Dieting is especially difficult when it works against itself. When your body answers your dieting adaptively, energy needs drop. Metabolic rate, the rate you use up calories to breathe, to pump blood, to process thoughts—to stay alive—may slow because of dieting. How much energy you need to run the body-machine may adapt to your diet such that in time you need less, and because you need less you lose less, if at all. Losing weight gets tougher. When metabolic rate slows, energy is saved; if you want to take off pounds, you want to spend not save energy. After dieting for a while, even just a couple of weeks, the hourly drain on energy likely decreases. It's as if the body says if you feed me less, I'll need less. But there may be something one can do about the less-feed, less-need metabolic trouble: exercise.

What Are the Dos of Exercise?
1. Check with your physician to see if there are reasons for you to restrict or avoid exercise.
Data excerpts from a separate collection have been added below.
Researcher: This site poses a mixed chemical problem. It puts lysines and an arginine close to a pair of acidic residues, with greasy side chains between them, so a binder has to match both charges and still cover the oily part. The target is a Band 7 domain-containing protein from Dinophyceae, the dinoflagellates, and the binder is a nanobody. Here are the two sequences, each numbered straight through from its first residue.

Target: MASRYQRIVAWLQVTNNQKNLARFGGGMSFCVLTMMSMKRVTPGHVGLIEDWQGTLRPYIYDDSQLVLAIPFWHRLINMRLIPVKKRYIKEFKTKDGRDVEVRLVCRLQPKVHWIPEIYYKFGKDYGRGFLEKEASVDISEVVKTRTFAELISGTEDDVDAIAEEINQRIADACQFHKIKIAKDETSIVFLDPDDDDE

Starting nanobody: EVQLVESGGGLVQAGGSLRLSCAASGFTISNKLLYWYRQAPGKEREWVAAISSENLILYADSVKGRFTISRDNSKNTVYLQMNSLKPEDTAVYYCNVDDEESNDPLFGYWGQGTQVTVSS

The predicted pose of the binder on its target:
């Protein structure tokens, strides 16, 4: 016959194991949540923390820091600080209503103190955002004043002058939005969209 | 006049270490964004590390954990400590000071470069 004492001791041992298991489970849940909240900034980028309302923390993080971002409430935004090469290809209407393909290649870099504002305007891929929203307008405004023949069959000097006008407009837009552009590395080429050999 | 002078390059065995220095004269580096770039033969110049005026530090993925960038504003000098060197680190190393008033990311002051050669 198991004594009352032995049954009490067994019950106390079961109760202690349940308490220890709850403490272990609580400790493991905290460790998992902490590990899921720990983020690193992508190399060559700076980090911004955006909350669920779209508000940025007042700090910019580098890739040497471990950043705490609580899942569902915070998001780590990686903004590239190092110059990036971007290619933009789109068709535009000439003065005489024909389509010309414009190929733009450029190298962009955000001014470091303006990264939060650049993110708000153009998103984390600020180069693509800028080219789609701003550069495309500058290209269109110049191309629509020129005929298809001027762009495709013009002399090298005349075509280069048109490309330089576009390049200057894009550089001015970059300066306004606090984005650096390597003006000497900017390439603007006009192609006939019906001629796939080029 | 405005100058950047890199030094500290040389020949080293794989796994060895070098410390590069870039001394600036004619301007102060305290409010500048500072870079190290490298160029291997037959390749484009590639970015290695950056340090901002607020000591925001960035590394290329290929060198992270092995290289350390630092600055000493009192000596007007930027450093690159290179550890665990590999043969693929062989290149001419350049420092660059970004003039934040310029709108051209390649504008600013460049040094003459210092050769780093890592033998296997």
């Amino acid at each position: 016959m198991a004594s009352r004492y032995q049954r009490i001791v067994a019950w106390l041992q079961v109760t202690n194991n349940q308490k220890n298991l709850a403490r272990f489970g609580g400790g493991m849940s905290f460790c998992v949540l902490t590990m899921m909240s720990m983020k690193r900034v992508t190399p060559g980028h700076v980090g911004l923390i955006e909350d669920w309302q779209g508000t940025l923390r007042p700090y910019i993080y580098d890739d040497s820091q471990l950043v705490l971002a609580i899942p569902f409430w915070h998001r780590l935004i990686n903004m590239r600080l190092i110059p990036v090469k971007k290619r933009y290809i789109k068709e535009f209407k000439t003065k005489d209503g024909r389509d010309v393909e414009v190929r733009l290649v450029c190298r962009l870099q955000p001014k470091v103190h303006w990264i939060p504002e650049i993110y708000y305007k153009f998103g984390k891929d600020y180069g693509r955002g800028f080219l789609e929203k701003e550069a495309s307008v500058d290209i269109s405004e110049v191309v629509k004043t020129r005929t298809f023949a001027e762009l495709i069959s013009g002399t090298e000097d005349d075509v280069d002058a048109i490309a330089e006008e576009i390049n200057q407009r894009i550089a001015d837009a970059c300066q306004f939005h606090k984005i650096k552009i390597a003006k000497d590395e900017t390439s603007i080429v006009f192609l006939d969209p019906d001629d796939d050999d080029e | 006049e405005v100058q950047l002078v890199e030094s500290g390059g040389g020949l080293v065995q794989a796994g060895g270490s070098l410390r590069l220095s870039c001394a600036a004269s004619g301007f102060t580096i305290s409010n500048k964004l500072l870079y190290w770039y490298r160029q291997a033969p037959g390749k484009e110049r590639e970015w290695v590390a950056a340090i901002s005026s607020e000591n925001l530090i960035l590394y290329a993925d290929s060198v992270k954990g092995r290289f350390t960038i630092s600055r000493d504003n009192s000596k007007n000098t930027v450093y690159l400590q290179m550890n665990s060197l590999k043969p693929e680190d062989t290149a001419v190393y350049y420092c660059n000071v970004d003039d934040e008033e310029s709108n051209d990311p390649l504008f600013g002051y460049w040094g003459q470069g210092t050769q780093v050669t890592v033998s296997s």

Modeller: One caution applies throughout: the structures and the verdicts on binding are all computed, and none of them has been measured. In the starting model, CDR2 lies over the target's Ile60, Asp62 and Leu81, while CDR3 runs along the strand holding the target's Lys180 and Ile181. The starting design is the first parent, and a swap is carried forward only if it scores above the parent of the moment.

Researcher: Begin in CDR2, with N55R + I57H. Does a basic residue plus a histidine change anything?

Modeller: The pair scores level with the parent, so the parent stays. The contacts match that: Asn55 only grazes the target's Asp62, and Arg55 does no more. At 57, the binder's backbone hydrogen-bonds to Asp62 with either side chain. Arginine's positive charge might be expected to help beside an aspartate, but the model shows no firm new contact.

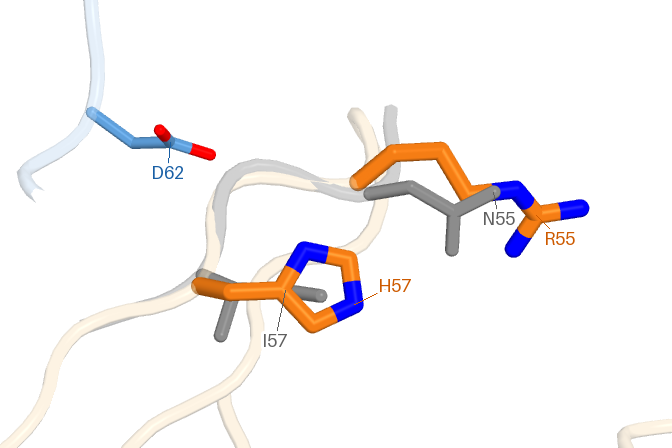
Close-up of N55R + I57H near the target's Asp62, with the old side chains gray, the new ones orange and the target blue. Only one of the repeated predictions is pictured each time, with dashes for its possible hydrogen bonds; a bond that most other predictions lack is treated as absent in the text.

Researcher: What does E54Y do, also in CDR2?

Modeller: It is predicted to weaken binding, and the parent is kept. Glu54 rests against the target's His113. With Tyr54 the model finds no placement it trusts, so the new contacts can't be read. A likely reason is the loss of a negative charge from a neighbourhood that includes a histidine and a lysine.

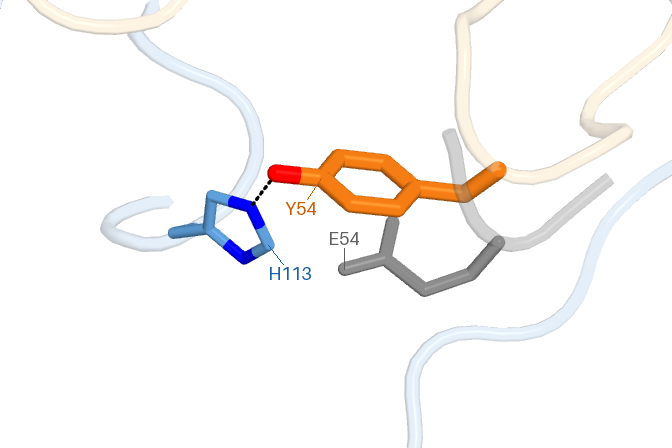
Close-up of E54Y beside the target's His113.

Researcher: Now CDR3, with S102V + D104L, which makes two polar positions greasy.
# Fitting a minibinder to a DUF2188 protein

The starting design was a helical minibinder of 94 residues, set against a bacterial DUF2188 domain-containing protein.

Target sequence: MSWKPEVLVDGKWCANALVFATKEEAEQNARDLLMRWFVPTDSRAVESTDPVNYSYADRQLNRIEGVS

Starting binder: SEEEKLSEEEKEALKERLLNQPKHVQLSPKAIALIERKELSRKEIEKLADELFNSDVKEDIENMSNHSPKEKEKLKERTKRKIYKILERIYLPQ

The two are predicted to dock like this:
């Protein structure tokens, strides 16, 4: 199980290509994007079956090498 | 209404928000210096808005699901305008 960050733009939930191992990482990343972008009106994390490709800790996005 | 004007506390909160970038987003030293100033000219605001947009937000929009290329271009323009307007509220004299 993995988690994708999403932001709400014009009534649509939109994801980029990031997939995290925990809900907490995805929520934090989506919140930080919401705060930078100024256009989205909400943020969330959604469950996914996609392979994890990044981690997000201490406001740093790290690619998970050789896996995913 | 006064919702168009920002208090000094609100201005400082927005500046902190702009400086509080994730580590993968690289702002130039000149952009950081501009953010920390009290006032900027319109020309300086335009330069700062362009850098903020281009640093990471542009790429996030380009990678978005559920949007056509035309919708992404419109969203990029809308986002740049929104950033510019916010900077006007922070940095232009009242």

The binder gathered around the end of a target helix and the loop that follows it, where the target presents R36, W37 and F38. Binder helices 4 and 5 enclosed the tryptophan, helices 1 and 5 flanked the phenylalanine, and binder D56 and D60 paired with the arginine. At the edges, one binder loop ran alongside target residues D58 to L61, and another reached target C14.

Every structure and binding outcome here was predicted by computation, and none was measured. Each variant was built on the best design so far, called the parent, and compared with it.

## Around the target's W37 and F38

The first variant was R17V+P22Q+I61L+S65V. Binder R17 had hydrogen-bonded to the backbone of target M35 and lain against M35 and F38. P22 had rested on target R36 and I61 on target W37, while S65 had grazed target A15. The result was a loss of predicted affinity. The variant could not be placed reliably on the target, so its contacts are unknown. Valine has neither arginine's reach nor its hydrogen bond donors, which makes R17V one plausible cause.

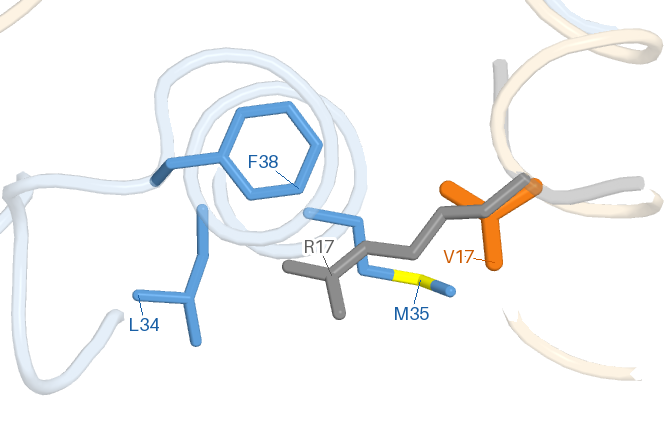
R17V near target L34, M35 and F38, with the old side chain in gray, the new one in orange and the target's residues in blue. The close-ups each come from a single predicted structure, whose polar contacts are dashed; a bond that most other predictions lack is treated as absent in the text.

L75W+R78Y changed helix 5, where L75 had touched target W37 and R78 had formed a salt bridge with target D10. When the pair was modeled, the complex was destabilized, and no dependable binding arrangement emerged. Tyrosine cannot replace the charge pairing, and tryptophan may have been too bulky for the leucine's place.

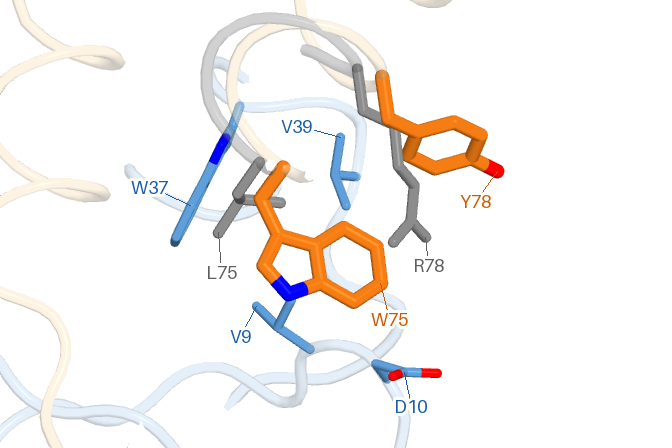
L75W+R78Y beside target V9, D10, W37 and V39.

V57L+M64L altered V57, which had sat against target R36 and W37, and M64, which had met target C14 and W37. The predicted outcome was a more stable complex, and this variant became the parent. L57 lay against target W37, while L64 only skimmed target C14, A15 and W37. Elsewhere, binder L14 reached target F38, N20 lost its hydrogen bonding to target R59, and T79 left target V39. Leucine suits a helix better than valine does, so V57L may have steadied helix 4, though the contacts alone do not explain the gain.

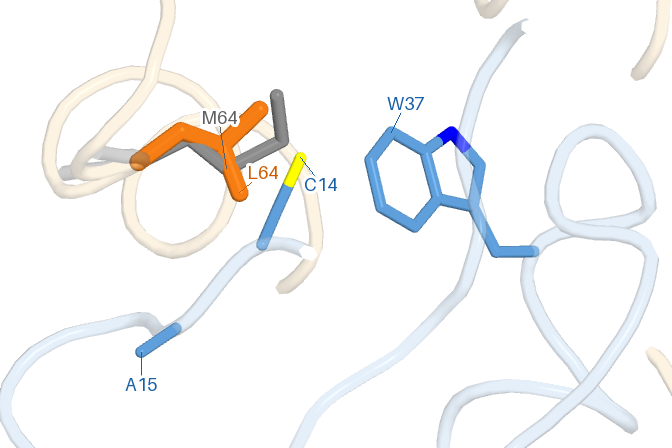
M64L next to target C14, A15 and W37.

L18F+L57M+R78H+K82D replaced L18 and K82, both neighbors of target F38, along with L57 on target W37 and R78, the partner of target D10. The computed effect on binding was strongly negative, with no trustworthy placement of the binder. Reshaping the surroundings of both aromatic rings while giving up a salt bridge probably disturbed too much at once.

2. Precede exercise with a stretching warm-up and end with a stretching cool-down. Failure to do either could mean soreness later; the pride of exercising on Monday could transmute to the agony of rising from bed on Tuesday.
3. Avoid trying to be Tarzan or Superwoman. The human body is capable of great deeds, when these are built gradually.
4. Avoid trying to be a weekend warrior. You can't overcome six Rip-Van-Winkle days in one heroic bout.
5. Avoid becoming pace-conscious. Running and tennis and squash are fun and exerting. If you include them in your program of exercise, do so because they're fun, not just because they're exerting. Unfortunately, for many the true measure of the exercise is breathlessness. But if exercise, especially for the beginner (and you're still a beginner even though years ago you weren't) is to be enjoyed and integrated into your day, avoid the kind that makes you gasp for air during and after it. Intense exercise isn't your game. Sustained activity is. WORK LESS, GET MORE. Indeed, jogging a mile in six or eight minutes expends the same number of calories as jogging it in twelve minutes does. The six minute miler burns more calories faster than does the twelve minute miler, but runs half as long as the slower fellow. The greater rate of calorie burning lasts six minutes, the lower rate, twelve; time counterbalances speed. To break records, if you're in good shape, jog fast. But if you're like many of your comrades and exercise is a new challenge or a fond memory, focus on duration; increase time at it before pace of it. Don't jog a mile in eight minutes and end up panting, jog two in twenty-four minutes and spend twice the calories.
6. Avoid exercise-problems and walk. For most of us, regularly walking is the best exercise.